[Material provided]
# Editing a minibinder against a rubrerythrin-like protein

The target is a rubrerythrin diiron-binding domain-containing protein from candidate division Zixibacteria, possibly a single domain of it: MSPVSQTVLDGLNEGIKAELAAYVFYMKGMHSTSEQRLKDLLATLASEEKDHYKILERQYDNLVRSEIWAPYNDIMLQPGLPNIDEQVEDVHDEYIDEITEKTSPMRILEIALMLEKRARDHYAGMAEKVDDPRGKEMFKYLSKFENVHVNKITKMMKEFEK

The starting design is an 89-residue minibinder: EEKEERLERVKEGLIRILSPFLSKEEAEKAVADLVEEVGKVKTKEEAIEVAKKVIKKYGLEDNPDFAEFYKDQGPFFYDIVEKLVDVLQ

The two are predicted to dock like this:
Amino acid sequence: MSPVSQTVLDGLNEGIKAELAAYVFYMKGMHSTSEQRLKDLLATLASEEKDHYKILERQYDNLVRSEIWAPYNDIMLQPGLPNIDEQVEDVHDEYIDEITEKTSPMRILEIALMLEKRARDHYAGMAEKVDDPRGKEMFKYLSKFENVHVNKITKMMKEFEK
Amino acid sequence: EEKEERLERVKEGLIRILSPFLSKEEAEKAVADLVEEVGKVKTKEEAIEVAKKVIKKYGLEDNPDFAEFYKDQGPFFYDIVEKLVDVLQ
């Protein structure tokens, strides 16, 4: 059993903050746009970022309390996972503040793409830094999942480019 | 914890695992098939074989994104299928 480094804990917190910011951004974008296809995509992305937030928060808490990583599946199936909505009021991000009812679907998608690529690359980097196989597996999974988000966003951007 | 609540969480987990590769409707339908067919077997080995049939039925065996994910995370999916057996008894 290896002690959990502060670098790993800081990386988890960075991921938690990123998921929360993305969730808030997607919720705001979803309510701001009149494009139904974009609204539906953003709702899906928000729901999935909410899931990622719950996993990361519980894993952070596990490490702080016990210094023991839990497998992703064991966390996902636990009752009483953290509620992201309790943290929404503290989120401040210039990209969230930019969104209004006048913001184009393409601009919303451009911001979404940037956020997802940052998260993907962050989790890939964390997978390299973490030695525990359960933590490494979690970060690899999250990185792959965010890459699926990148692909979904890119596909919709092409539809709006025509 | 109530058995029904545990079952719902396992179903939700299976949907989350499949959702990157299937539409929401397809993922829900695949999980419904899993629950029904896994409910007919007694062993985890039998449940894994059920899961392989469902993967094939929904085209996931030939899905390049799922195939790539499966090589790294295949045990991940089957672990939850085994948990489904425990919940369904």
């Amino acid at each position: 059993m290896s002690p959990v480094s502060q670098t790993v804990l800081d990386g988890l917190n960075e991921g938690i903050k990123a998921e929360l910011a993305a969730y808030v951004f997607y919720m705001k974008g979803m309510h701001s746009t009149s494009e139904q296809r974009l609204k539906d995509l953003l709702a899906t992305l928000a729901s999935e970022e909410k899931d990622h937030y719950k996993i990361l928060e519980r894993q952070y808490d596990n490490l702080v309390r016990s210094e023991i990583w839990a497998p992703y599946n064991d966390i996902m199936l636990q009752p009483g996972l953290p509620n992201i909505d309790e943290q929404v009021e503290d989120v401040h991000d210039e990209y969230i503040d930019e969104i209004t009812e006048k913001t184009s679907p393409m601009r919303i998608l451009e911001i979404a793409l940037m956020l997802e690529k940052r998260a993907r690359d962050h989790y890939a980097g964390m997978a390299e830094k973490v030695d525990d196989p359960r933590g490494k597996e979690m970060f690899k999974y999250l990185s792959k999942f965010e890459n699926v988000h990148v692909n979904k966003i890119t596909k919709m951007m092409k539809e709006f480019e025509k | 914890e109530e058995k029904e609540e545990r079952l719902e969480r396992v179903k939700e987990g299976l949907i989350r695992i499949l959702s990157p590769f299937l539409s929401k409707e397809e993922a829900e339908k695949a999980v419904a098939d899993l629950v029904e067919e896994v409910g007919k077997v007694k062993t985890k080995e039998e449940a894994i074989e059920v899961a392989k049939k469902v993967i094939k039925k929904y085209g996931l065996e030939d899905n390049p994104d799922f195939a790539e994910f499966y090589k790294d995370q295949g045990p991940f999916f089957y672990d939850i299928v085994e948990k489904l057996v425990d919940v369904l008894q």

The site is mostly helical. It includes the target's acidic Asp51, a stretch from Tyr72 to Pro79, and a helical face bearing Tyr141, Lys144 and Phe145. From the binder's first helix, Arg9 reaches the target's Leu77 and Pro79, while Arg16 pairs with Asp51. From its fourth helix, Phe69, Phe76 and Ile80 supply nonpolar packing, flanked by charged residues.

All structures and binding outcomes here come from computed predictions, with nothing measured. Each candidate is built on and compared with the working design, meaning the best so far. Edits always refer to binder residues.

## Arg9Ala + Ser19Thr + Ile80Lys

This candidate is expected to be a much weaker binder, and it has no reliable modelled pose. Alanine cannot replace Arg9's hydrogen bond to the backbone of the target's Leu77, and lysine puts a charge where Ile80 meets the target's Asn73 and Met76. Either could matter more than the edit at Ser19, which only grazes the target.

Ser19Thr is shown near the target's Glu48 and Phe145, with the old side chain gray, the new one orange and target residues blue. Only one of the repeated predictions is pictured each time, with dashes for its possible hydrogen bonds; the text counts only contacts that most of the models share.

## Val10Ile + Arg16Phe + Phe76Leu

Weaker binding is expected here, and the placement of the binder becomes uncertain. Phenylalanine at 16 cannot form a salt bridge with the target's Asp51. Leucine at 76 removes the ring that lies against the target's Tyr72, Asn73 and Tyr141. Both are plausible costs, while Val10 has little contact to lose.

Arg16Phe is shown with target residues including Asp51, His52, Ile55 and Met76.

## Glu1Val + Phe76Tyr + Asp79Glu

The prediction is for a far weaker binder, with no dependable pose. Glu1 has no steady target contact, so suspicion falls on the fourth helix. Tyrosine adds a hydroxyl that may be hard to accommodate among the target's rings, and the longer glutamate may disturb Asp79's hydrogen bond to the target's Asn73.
[/Material provided]
» **Directions**
Return only the part of the records above that opens with the line containing "This candidate is" and closes with the line containing "## Val10Ile + Arg16Phe + Phe76Leu", ends included.

» **Response to the task**
This candidate is expected to be a much weaker binder, and it has no reliable modelled pose. Alanine cannot replace Arg9's hydrogen bond to the backbone of the target's Leu77, and lysine puts a charge where Ile80 meets the target's Asn73 and Met76. Either could matter more than the edit at Ser19, which only grazes the target.

Ser19Thr is shown near the target's Glu48 and Phe145, with the old side chain gray, the new one orange and target residues blue. Only one of the repeated predictions is pictured each time, with dashes for its possible hydrogen bonds; the text counts only contacts that most of the models share.

## Val10Ile + Arg16Phe + Phe76Leu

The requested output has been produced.